====== DATA ======

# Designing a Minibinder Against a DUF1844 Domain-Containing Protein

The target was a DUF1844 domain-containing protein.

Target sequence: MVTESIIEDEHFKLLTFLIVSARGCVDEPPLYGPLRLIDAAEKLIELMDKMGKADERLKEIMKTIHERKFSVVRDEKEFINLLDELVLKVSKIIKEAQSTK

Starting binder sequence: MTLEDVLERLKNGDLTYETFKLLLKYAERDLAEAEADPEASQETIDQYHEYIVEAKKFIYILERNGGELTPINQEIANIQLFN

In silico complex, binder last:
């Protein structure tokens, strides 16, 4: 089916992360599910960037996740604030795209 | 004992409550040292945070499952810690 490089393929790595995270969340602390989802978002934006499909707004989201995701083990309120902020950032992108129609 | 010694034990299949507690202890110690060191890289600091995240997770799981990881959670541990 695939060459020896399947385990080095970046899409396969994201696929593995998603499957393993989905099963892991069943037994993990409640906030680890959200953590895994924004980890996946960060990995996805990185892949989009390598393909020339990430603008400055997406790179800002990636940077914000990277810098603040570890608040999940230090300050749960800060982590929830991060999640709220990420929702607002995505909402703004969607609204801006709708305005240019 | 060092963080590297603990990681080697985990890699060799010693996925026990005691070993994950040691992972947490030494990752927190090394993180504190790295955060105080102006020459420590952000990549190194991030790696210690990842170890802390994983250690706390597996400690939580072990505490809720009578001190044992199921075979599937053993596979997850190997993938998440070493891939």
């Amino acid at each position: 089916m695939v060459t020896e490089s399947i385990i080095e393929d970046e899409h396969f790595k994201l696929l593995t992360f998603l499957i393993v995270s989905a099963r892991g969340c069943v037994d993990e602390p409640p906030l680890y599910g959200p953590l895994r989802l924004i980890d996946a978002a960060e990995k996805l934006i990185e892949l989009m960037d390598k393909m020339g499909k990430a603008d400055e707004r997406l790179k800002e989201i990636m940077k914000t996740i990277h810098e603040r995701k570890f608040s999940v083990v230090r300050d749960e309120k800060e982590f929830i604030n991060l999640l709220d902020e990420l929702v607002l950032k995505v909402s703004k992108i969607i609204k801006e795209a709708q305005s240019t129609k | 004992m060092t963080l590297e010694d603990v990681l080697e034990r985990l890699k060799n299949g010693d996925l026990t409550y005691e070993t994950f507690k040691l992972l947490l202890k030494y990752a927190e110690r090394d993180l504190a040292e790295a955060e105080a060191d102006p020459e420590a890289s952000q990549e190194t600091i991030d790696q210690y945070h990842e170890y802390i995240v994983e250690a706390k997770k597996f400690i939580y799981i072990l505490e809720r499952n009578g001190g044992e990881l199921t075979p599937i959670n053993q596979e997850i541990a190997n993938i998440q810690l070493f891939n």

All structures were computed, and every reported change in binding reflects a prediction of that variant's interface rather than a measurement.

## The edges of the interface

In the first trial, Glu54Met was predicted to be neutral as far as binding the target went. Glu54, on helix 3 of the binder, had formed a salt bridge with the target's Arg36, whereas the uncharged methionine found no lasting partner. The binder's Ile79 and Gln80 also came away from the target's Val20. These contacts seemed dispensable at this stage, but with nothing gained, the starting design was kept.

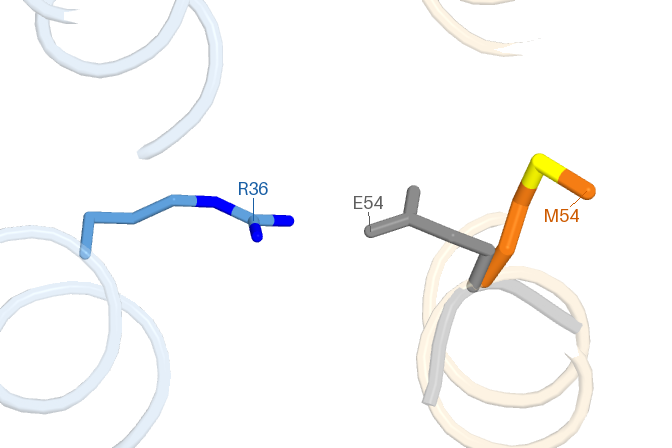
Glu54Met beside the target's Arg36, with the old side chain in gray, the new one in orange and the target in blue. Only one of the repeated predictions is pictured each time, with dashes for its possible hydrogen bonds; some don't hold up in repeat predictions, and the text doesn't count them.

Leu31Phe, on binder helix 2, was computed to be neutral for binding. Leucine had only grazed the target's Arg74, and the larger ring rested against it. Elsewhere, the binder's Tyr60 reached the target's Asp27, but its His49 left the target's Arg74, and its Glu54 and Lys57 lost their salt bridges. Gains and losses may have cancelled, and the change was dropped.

======
====== DATA ======

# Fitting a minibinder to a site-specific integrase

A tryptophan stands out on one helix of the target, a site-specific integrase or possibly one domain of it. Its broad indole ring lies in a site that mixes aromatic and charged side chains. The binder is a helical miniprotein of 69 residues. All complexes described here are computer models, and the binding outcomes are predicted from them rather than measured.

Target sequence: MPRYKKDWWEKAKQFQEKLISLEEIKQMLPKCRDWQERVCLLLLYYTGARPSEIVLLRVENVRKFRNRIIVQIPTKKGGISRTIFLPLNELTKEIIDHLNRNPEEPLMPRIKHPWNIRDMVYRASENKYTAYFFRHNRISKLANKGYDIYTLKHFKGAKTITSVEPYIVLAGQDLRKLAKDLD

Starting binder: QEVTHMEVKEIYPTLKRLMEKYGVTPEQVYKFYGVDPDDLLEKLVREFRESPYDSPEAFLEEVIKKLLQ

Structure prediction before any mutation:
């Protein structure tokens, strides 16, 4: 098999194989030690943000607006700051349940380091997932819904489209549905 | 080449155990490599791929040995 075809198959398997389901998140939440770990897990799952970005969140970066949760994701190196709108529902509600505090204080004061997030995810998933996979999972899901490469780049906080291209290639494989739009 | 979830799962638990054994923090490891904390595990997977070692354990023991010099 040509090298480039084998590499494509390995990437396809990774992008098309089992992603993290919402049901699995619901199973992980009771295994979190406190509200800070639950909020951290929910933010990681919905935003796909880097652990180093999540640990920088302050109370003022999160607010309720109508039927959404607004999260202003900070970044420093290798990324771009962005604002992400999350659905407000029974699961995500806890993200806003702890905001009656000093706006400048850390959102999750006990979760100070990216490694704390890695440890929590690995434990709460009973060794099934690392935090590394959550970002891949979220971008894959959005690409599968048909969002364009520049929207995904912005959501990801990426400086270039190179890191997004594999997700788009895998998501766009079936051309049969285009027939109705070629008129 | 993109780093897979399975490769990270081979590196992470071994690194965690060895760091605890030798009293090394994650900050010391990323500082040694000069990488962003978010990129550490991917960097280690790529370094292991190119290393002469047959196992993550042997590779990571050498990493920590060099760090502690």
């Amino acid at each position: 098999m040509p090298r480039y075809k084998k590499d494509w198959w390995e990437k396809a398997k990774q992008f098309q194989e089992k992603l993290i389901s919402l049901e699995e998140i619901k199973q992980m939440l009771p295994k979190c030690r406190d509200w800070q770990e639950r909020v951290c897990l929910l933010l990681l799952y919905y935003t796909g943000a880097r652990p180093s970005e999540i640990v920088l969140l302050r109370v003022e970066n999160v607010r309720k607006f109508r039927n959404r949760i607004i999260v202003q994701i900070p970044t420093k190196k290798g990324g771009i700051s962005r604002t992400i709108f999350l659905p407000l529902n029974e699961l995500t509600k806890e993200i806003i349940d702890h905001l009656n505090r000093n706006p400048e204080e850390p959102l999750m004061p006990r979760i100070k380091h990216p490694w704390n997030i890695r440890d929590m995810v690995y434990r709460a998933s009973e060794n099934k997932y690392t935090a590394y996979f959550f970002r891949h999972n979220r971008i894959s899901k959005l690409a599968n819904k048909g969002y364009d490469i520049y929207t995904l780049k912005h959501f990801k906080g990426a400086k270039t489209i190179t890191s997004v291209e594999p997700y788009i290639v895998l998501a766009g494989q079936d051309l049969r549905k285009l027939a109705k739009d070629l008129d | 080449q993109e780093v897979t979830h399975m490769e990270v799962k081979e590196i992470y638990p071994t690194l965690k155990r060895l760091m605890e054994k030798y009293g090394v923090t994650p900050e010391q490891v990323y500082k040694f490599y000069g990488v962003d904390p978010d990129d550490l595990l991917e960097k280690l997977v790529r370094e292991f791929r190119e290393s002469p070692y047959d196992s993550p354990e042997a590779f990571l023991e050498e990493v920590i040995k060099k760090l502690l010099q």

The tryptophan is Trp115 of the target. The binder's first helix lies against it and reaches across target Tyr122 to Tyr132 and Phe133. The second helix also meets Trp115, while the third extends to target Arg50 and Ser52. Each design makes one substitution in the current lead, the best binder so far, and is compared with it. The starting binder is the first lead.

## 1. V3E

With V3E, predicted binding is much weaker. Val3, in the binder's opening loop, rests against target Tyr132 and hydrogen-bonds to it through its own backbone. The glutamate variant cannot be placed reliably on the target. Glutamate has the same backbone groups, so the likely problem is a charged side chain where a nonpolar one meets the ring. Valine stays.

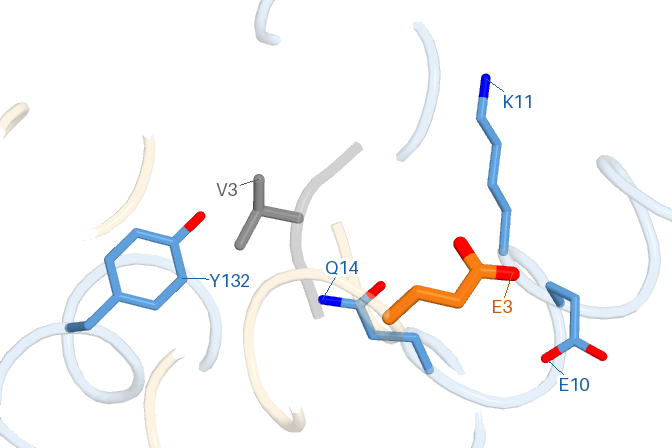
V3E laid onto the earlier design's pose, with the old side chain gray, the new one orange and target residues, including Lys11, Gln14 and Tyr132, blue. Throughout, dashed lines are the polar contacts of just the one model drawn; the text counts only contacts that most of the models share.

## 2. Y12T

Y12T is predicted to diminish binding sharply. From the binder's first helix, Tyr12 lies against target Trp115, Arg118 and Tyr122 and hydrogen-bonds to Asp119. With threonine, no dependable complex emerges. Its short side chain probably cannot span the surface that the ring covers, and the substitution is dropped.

======
====== DATA ======

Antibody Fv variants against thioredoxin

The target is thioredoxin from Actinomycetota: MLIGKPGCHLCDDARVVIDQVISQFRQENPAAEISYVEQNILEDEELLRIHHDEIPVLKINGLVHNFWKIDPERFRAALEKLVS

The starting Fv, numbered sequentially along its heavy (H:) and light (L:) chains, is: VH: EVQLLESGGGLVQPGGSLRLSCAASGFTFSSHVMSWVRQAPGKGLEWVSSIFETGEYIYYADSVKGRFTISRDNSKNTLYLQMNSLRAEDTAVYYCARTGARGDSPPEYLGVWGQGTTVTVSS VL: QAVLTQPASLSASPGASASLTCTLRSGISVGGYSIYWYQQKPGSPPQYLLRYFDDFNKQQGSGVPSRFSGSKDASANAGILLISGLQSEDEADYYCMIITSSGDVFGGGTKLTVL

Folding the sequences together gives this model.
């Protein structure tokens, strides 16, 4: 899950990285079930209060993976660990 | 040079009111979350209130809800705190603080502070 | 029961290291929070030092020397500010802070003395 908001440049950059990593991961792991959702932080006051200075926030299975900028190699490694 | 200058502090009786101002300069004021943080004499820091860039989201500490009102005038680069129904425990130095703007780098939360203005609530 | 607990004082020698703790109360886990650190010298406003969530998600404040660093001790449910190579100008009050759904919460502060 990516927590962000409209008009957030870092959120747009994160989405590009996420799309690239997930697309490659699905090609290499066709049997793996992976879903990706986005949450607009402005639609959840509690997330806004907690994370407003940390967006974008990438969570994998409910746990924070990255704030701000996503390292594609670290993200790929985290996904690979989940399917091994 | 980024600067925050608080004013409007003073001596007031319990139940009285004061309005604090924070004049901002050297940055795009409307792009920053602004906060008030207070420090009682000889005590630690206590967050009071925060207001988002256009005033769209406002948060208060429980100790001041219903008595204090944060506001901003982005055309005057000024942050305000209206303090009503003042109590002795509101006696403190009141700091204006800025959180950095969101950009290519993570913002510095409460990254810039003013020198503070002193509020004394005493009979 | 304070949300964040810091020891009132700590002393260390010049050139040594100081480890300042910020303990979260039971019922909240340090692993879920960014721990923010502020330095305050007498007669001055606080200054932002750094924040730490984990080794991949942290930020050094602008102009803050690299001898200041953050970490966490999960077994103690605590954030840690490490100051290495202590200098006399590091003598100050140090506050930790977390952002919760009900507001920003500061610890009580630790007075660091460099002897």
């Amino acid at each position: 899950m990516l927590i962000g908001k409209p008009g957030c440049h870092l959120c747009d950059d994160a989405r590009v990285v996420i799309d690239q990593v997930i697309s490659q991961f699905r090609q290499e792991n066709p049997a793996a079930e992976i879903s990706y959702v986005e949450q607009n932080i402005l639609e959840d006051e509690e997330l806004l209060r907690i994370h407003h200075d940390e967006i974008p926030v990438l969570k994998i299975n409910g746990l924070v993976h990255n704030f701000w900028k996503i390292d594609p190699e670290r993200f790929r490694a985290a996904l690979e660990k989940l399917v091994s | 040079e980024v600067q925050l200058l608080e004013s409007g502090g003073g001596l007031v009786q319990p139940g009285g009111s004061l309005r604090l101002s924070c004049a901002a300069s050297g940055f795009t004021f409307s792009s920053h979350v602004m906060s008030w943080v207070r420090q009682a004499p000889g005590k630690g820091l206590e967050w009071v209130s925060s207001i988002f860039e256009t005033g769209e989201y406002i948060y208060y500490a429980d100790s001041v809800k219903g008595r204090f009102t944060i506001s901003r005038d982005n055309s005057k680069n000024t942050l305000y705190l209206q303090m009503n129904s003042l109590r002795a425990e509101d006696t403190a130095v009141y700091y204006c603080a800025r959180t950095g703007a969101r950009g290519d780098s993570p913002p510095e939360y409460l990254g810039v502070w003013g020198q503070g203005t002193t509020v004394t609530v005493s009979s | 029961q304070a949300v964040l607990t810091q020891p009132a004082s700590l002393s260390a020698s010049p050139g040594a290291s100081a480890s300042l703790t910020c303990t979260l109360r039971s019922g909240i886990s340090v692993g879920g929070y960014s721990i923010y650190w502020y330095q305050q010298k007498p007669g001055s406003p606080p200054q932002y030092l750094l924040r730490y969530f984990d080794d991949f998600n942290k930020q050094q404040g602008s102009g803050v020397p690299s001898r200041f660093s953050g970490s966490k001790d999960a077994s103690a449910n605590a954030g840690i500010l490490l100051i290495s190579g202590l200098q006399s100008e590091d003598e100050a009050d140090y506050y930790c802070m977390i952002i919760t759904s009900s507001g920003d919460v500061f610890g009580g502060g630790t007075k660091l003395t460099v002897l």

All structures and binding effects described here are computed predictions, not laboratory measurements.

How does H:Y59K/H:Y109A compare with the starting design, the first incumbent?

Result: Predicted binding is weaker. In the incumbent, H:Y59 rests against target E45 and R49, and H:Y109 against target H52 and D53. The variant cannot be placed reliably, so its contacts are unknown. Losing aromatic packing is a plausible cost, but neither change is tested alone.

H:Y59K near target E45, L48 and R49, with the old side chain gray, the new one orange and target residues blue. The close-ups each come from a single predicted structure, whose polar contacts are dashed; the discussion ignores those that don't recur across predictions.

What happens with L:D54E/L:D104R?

======

• WORK REQUEST: Only the lines above starting at the one containing "All structures were" and ending at the one containing "## The edges of the interface", both included, are to be returned, exactly as they read.

• RESPONSE AREA:
All structures were computed, and every reported change in binding reflects a prediction of that variant's interface rather than a measurement.

## The edges of the interface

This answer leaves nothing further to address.